Software & Data Management
The JX-1G operates via Bo-Semitech’s QuantLink™ v3.2 software suite, which provides audit-trail-enabled instrument control, real-time image acquisition, automated spot detection, and Poisson-corrected concentration calculation. Raw TIFF stacks and processed CSV reports are stored with SHA-256 hash signatures and timestamped metadata. The software supports 21 CFR Part 11-compliant user role management (admin/operator/auditor), electronic signature capture, and secure export to LIMS via HL7 v2.5 or ASTM E1384 interfaces. Batch processing allows concurrent analysis of up to 96 samples with auto-generated QC dashboards including well occupancy heatmaps and inter-channel cross-reactivity matrices.
Applications
- Pre-symptomatic Alzheimer’s disease monitoring: Quantification of Aβ42, p-Tau217, and NfL in serum at concentrations as low as 1.2 fg/mL—enabling detection up to 16 years before clinical onset.

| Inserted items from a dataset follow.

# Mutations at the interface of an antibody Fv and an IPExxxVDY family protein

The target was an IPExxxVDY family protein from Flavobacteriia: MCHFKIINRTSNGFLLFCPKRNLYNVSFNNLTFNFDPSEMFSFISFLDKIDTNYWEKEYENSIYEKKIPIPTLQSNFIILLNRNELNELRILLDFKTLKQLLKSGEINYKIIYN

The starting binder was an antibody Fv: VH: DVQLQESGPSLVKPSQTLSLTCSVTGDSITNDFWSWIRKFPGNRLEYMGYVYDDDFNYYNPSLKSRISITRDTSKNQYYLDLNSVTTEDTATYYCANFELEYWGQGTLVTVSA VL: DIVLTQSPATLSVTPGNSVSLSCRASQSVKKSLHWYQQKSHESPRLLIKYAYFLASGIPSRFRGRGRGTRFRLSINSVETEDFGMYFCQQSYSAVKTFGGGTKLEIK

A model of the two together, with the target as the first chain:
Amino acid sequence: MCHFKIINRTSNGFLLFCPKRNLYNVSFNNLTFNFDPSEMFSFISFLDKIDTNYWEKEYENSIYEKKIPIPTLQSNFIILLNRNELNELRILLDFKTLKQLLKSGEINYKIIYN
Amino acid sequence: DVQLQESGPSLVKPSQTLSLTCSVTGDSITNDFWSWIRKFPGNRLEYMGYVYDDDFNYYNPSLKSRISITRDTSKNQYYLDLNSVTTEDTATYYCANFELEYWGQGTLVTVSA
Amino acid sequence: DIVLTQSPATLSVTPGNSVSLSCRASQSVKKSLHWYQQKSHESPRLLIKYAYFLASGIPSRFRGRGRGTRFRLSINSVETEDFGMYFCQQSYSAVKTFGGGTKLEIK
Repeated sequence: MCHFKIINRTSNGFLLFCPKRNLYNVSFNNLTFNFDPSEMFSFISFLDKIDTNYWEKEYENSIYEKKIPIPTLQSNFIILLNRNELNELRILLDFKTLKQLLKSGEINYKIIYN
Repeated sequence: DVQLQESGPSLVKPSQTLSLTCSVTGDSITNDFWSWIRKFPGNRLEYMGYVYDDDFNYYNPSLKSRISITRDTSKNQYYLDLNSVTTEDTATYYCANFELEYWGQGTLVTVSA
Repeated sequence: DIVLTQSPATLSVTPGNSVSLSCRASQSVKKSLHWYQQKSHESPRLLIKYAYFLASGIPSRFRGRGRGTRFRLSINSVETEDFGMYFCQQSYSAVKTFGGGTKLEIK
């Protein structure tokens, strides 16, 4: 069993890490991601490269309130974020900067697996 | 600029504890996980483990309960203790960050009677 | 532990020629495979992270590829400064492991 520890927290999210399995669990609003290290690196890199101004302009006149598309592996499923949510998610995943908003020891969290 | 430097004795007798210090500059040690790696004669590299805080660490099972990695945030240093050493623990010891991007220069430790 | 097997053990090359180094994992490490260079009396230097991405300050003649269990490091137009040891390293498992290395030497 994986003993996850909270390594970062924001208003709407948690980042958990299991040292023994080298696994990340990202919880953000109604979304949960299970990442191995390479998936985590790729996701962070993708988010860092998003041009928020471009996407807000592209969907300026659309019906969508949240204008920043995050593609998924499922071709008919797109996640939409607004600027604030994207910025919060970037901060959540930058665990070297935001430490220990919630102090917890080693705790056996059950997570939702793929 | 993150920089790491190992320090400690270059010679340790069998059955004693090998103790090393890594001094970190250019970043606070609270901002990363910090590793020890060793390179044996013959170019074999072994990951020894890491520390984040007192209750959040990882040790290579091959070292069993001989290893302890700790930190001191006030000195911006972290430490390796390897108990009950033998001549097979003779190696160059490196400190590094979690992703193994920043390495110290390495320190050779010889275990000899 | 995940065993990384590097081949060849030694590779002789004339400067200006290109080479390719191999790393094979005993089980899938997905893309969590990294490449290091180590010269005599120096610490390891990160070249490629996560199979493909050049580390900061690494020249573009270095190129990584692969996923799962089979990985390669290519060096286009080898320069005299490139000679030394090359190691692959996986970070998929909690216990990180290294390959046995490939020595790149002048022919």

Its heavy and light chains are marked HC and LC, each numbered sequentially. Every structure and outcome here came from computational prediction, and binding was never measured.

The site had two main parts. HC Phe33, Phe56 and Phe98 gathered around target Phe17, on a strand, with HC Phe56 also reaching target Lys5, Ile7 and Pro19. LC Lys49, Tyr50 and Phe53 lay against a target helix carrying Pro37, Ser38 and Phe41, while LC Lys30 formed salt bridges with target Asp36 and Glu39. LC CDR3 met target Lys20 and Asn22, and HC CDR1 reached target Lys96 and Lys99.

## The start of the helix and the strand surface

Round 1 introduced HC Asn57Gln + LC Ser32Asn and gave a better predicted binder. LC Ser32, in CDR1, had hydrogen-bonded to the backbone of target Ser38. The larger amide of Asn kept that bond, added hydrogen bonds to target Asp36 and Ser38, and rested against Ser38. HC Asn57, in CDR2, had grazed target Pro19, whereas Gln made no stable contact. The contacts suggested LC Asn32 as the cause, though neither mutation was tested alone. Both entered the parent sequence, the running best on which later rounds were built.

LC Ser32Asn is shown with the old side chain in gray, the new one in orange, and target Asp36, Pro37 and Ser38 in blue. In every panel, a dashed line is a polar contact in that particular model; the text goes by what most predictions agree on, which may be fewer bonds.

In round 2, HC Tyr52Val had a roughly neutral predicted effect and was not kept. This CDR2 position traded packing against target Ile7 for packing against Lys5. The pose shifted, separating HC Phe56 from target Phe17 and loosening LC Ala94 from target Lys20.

- Early active tuberculosis diagnosis: Simultaneous measurement of IL-6, IL-8, IL-18, and VEGF in peripheral blood to distinguish latent from active TB infection with 94.3% sensitivity (n=127, multicenter validation cohort).
- Cardiac injury assessment: High-sensitivity troponin I (hs-cTnI) detection in emergency department triage settings with total imprecision <8.2% CV at 1.8 ng/L.

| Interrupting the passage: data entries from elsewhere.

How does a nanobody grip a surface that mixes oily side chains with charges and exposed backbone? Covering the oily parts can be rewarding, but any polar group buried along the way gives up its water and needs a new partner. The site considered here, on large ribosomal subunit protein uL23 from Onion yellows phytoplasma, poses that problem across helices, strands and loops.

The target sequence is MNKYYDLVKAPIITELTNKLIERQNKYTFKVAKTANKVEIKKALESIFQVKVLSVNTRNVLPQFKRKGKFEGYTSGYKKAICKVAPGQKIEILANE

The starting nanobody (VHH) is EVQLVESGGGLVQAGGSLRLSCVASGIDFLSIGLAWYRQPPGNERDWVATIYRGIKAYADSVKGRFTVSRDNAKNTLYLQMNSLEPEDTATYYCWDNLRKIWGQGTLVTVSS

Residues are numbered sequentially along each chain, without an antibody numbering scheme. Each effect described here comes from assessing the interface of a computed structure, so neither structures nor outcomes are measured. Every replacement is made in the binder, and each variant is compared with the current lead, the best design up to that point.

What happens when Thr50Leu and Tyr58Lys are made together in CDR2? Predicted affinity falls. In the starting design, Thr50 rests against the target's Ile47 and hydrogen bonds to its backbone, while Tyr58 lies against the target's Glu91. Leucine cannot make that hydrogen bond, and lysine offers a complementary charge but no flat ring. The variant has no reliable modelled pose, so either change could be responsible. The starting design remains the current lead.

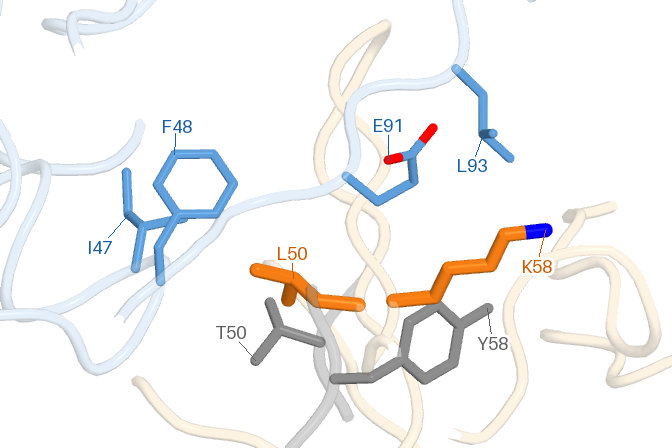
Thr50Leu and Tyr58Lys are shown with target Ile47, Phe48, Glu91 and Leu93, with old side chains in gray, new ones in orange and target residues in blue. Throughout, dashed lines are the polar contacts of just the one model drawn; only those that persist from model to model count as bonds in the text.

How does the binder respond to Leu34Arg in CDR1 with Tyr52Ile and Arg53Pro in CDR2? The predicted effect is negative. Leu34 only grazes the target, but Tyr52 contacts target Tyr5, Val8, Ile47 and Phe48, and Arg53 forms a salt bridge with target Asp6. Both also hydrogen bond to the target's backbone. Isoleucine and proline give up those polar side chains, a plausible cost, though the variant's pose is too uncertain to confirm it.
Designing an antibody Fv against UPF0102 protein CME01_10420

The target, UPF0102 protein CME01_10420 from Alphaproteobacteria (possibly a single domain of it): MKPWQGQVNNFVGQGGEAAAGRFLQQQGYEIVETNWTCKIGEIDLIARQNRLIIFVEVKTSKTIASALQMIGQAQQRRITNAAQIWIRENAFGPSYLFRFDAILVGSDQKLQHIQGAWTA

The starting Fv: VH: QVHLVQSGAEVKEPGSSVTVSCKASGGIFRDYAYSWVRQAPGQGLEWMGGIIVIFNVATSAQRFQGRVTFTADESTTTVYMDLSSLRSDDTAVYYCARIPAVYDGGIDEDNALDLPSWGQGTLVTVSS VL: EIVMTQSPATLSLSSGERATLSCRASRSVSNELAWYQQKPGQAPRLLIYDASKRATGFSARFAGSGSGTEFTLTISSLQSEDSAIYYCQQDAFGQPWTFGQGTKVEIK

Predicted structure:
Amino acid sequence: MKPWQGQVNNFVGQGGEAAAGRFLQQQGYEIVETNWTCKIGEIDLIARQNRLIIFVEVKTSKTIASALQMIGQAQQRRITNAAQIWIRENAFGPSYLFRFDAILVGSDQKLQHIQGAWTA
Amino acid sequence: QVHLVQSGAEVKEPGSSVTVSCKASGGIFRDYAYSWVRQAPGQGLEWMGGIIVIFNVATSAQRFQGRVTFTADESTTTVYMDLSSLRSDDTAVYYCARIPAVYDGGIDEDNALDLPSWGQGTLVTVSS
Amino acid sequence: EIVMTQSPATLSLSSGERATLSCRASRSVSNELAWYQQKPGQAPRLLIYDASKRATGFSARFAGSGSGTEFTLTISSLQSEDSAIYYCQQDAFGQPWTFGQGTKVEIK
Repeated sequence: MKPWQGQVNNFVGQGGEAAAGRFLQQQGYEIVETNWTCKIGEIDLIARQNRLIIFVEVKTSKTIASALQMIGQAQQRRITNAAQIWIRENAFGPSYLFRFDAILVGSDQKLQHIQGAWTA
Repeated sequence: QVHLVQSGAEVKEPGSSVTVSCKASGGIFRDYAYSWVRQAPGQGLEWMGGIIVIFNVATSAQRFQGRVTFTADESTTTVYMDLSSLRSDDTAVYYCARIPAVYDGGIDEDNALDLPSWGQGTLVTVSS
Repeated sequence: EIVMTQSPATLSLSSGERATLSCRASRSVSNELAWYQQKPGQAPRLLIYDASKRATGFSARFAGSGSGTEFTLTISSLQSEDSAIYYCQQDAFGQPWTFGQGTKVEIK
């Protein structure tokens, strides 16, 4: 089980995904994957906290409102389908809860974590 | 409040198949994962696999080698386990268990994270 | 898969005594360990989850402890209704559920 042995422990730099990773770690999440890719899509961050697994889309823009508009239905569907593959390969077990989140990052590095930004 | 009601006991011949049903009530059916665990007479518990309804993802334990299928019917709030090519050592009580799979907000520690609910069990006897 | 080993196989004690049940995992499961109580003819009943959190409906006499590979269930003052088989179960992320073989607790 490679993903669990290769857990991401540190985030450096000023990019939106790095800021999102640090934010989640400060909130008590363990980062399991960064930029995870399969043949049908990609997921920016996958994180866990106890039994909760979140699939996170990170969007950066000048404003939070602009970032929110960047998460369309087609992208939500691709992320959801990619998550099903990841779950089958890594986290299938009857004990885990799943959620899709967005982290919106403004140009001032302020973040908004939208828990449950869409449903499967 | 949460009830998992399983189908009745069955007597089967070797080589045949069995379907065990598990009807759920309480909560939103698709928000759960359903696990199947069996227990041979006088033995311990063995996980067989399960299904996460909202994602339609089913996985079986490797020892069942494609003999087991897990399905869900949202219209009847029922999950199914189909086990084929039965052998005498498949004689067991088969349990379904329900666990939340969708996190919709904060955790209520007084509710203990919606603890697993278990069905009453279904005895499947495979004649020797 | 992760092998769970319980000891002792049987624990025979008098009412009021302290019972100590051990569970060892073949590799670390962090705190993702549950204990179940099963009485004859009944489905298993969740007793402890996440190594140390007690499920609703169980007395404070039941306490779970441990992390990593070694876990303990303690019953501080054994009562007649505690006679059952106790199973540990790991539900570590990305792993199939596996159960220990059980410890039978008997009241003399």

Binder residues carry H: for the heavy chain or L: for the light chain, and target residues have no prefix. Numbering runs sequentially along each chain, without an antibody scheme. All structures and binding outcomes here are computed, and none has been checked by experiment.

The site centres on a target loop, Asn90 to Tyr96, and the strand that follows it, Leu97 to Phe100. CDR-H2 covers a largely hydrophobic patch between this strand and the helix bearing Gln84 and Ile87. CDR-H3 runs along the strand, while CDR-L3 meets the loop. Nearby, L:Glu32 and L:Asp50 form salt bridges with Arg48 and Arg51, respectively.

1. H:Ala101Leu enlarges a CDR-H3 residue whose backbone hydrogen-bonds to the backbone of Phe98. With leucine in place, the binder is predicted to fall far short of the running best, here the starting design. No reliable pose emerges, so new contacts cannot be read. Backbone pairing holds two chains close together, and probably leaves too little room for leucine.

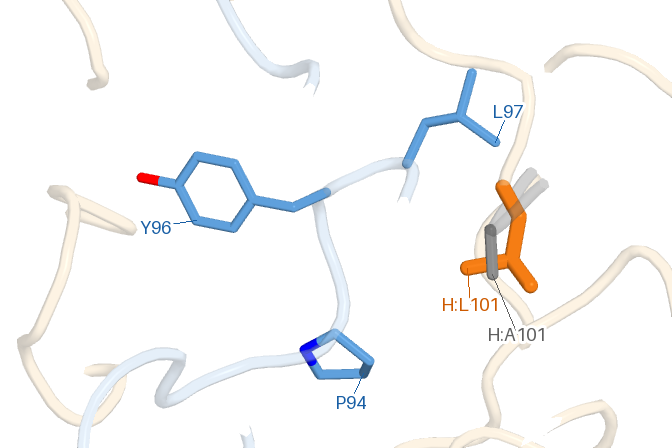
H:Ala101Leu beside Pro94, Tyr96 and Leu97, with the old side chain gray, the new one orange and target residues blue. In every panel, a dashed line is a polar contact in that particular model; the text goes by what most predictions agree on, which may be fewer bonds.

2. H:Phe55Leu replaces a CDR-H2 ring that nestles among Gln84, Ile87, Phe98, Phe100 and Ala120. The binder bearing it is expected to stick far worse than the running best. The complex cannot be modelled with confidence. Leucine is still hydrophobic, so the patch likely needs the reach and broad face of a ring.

- Ocular inflammation profiling: Measurement of TNF-α and MCP-1 in undiluted aqueous humor aspirates (<5 µL volume) from uveitis patients.
FAQ
What regulatory certifications does the JX-1G hold?
The system is CE-marked under IVDD 98/79/EC and complies with ISO 13485:2016. It is not FDA-cleared; users must validate assays per local regulatory requirements.
Can the JX-1G be integrated into existing laboratory informatics systems?
Yes—it supports ASTM E1384, HL7 v2.5, and CSV/JSON export with configurable metadata fields for seamless LIMS or EMR ingestion.
Is training and application support provided internationally?
Bo-Semitech offers remote installation qualification (IQ), operational qualification (OQ), and assay transfer support through certified Field Application Scientists across APAC, EMEA, and North America.
How is calibration traceability ensured?
Primary calibration curves are generated using NIST-traceable recombinant standards; secondary lots are verified against master curves with quarterly stability monitoring.
Does the system require special environmental conditions?
Operational ambient range: 15–30°C, 30–70% RH non-condensing. No dedicated vibration isolation or darkroom required—integrated optical shielding ensures stable performance in standard lab lighting.